In summary, well-ordered 3C-SiC NSs arrays on (001) as well as (111) Si wafers have been prepared by means of a planar defect “catalyzed” growth in a MWCVD environment. The plasma process is utilized to initiate the extension of planar defects during the hetero-epitaxial growth of 3C-SiC. XRD and TEM analyses show evidence for an epitaxial growth of the NSs on the Si wafers. The thickness of the NSs is estimated to be 6–20 nm. The NSs are uniformly distributed on the surface featuring a density of ~3.7 × 107 /cm2 and 3.4 × 107 /cm2 on (001) Si and (111) Si, respectively. Planar defects are observed throughout the NSs. These are particularly required to attract reactive ions to the edge of the NSs in order to accelerate and sustain their growth. A “planar defects induced selective growth” effect is proposed to elucidate the growth mechanism of the NSs. From this model, it would be possible to control the density of the NSs in the future. To decrease the density of the 3C-SiC NSs, the density of the planar defects on the surface should be decreased. This can be achieved by using undulant Si as substrate which is well described by Nagasawa et al.41 or to grow a thicker hetero-epitaxial “seeding layer” before starting the growth of 3C-SiC NSs (thicker epitaxial layer has lower defect density because of the annihilation of the planar defects).
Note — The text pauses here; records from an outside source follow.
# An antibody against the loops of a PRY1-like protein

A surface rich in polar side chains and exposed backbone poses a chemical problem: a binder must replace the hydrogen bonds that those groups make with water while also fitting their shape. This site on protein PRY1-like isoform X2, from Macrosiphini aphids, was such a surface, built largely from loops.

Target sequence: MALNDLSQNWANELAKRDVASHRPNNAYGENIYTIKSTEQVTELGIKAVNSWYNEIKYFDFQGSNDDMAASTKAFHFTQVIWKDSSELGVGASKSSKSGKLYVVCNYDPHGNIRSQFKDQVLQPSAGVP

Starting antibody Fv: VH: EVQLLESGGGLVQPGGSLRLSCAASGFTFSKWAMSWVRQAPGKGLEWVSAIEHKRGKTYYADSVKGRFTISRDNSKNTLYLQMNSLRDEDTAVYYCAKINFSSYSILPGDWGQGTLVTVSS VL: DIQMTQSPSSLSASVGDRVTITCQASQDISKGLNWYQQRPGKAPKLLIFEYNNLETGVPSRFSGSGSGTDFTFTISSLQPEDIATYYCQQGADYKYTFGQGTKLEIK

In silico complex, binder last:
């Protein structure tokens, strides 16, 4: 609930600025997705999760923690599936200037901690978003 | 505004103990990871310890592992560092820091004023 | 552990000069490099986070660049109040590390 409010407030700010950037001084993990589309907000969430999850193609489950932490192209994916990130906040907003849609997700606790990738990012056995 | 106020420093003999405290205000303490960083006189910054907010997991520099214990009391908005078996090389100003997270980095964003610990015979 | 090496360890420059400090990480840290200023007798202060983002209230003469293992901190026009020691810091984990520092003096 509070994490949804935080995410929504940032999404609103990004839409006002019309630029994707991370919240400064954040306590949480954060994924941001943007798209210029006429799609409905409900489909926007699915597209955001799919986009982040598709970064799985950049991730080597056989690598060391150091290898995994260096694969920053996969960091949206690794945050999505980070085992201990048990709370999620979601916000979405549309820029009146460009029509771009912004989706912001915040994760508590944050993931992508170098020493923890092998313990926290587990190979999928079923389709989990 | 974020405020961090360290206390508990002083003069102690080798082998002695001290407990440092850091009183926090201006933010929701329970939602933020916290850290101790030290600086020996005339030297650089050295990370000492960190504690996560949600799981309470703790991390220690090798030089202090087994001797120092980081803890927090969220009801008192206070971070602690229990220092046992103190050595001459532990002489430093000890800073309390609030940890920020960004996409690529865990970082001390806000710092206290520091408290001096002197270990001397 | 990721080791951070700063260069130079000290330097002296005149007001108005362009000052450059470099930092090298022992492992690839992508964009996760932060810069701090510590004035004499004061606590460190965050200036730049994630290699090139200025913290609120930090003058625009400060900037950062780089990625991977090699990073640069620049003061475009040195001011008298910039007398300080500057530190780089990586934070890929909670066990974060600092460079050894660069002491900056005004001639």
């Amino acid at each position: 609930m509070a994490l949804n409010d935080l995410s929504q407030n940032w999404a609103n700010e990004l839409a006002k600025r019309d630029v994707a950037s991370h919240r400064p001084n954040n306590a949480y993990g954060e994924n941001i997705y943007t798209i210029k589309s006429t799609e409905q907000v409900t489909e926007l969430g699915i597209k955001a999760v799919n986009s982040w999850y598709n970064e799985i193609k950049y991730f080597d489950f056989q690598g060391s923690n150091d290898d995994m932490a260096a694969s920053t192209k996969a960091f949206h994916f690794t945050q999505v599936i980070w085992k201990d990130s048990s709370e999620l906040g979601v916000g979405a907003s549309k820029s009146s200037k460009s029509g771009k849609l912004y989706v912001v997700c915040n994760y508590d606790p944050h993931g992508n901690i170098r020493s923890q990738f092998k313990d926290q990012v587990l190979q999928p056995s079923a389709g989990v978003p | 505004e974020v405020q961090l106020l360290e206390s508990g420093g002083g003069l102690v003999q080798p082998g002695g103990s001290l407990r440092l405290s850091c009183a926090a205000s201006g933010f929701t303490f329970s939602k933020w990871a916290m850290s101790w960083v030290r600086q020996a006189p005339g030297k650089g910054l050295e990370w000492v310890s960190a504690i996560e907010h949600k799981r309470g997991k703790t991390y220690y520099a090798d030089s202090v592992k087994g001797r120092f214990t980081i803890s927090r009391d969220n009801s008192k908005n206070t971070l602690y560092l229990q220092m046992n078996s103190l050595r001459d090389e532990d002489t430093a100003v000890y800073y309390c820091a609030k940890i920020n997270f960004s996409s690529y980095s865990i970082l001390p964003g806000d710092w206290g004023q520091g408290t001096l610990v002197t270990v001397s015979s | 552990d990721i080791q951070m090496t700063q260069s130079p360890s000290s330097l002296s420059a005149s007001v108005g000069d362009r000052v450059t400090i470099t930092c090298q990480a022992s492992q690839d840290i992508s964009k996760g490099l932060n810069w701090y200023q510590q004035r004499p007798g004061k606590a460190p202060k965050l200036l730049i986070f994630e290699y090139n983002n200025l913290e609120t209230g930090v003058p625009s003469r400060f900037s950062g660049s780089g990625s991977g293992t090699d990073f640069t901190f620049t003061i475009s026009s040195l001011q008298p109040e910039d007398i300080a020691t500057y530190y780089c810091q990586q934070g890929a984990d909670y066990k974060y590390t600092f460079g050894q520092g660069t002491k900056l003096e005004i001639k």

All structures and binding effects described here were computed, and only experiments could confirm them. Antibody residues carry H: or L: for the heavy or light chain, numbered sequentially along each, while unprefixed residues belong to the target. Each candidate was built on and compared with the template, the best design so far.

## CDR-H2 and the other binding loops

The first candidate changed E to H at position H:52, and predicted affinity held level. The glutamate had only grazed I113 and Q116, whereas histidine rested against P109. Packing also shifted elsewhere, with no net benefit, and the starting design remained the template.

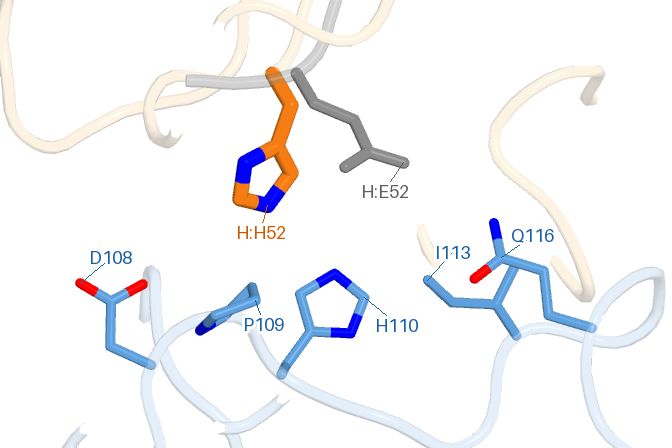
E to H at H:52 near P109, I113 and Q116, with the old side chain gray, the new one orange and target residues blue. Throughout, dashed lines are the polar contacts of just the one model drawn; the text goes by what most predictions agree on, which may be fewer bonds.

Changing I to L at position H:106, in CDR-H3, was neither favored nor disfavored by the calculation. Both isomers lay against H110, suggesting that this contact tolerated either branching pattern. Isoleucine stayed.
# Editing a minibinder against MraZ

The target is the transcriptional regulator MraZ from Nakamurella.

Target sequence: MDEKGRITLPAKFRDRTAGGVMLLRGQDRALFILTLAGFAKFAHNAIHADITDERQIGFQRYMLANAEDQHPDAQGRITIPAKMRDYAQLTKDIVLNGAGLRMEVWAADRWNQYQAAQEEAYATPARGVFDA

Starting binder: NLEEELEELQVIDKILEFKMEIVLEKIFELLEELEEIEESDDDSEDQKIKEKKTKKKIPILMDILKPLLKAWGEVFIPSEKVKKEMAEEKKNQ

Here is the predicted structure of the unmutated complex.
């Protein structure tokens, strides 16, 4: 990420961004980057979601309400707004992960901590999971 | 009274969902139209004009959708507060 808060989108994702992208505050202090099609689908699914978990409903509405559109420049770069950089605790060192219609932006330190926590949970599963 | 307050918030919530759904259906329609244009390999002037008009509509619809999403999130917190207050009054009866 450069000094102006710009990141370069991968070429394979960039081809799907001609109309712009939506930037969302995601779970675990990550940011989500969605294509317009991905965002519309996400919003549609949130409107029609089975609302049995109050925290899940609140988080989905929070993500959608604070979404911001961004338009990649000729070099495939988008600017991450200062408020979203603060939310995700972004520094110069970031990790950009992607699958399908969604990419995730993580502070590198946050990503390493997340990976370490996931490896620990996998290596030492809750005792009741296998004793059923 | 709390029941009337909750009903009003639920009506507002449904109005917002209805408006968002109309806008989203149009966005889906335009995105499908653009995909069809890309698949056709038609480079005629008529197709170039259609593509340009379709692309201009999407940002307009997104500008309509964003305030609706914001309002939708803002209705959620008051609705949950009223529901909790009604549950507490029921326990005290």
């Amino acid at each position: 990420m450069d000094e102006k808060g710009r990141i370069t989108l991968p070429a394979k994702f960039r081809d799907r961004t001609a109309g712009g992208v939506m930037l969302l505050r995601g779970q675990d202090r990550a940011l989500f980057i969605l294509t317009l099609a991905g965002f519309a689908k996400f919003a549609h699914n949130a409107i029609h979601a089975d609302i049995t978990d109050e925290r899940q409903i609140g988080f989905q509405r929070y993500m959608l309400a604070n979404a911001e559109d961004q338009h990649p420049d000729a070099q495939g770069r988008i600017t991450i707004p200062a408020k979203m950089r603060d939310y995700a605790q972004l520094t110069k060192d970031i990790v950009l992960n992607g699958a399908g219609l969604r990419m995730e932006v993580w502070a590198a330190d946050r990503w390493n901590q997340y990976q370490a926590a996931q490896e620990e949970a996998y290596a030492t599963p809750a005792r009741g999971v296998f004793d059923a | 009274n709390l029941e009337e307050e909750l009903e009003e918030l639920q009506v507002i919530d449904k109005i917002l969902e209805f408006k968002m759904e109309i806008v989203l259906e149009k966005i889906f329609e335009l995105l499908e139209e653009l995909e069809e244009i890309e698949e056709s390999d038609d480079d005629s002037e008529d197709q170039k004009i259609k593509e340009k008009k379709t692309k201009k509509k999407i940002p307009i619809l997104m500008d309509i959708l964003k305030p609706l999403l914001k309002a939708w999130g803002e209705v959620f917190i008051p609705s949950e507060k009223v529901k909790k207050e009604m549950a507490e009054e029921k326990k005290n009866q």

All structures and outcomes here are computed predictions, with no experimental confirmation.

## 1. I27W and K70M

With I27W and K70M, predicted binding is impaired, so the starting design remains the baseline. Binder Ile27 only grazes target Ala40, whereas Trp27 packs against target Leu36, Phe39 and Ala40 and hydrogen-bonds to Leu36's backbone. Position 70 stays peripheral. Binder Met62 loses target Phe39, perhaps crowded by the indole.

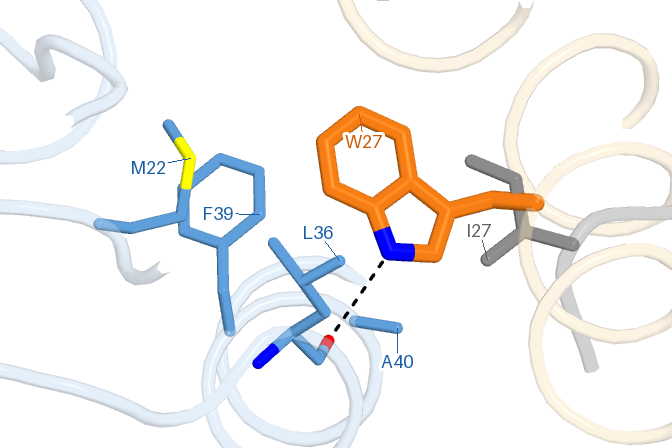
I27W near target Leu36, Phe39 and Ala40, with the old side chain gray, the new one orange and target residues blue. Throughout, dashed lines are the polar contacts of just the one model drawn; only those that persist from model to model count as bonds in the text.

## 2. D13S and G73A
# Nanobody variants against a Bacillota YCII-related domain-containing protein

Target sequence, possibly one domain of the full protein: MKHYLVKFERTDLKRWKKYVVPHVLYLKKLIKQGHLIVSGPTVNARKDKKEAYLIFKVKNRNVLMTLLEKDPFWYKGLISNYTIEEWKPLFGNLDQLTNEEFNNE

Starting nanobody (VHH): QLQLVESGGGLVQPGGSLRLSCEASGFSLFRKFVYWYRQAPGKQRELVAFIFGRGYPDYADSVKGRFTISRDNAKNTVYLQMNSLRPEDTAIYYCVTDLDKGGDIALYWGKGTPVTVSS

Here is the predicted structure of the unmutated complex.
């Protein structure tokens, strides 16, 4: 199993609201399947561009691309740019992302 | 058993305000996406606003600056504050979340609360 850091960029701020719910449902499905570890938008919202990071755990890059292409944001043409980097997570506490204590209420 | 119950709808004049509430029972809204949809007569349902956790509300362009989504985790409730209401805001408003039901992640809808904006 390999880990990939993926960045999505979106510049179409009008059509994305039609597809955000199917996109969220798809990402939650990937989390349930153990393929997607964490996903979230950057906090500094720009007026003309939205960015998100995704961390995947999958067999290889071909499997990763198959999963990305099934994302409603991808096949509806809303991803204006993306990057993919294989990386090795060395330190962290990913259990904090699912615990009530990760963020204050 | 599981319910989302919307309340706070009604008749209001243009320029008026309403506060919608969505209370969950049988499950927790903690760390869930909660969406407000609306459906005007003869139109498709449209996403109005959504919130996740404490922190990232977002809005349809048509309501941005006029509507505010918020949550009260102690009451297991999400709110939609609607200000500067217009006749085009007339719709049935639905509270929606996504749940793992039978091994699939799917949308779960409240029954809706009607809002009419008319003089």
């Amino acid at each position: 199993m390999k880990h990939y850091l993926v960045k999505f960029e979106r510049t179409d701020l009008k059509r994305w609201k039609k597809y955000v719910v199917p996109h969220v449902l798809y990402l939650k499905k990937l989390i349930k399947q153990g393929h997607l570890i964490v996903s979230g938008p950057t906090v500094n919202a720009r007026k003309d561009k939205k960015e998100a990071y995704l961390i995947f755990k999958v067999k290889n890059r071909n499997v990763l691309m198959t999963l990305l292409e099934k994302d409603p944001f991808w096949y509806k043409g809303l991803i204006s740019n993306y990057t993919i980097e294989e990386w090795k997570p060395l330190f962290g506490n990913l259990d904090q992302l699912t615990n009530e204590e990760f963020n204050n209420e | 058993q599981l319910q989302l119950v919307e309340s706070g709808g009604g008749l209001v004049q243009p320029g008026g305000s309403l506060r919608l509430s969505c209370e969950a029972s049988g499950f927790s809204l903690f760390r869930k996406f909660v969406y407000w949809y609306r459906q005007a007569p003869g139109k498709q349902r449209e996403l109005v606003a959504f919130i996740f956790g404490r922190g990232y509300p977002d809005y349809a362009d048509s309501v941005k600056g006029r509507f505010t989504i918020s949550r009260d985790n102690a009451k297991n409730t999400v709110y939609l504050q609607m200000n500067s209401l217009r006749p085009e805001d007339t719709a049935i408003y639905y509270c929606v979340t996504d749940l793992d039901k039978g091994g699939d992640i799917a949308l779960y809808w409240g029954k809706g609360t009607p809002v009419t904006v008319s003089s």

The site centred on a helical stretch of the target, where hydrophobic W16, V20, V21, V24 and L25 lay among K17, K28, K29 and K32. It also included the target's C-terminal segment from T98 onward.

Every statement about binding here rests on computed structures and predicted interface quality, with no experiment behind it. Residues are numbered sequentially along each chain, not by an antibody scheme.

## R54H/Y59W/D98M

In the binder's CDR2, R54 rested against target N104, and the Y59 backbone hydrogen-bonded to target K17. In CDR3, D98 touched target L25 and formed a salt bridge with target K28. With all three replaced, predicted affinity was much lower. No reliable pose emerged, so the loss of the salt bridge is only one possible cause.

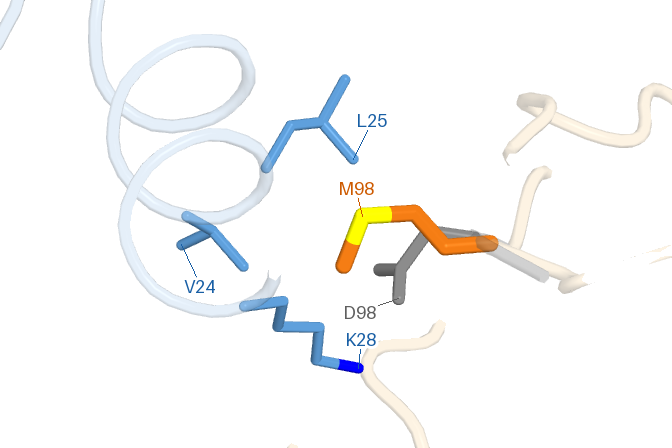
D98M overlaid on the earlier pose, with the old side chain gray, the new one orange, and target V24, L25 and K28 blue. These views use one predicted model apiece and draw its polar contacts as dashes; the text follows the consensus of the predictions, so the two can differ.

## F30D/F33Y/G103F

To increase the density of the 3C-SiC NSs, we should increase the possibility of the extension of the planar defects. This can be possibly done by increasing the roughness of the substrate by etching so that the “critical” peak-to-valley height of the seeding layer can be earlier achieved. It is important to point out, that, owning to the widespread use of the plasma enhanced CVD technique in the synthesis of various materials featuring a close-packed structure45,46,47,48, the approach shown here is not only limited to the fabrication of 3C-SiC NSs arrays, but also applicable to other materials such as diamond45, Si46, ZnO47 and cubic BN48 etc. The 3C-SiC NSs obtained in the present study are of great scientific importance on their own. Theoretical predictions exists which attribute very unique properties to 3C-SiC NSs49,50,51,52, such as half-metallicity49, termination dependent ferro- or antiferromagnetic behavior50, transformation from indirect to direct band gap51,52 and others.

Methods

Single-crystalline p-type Si (100) and (111) wafers were utilized as substrates for the growth of 3C-SiC NSs. The reactive gas featured a mixture of H2 and Si(CH3)4 [tetramethylsilane (TMS)] with a total flow rate of 400 sccm (cubic centimeter per minute at STP). For the depositions of 3C-SiC NSs, a TMS concentration of 140 ppm is used. During depositions, the Si substrate was firstly pretreated in pure H2 plasma for 5 min at a microwave power of 2200 W, a gas pressure of 55 Torr and a substrate temperature of 800°C. The goal of this pretreatment was to remove the thin natural SiO2 surface layer. Subsequently, TMS was introduced to the gas phase in order to initiate the SiC NSs growth. At the same time, the microwave power, gas pressure and substrate temperature have been increased to 2500 W, 65 Torr and 950°C, respectively. The process itself was kept up for 4 h. In order to unravel the growth mechanism of the NSs, other process times ranging from 1 h to 6 h have also been used. A scanning electron microscope (SEM, Zeiss Ultra 55) was used to obtain the plane and cross-sectional microstructure of the samples. X-ray diffraction (XRD, PW3040 X'Pert MPD) measurements were performed in order to obtain phase and orientation information of the NSs. Investigation by transmission electron microscopy (TEM) was carried out on Philips CM20 and FEI Titan 80–300 to acquire cross-sectional information of the NSs.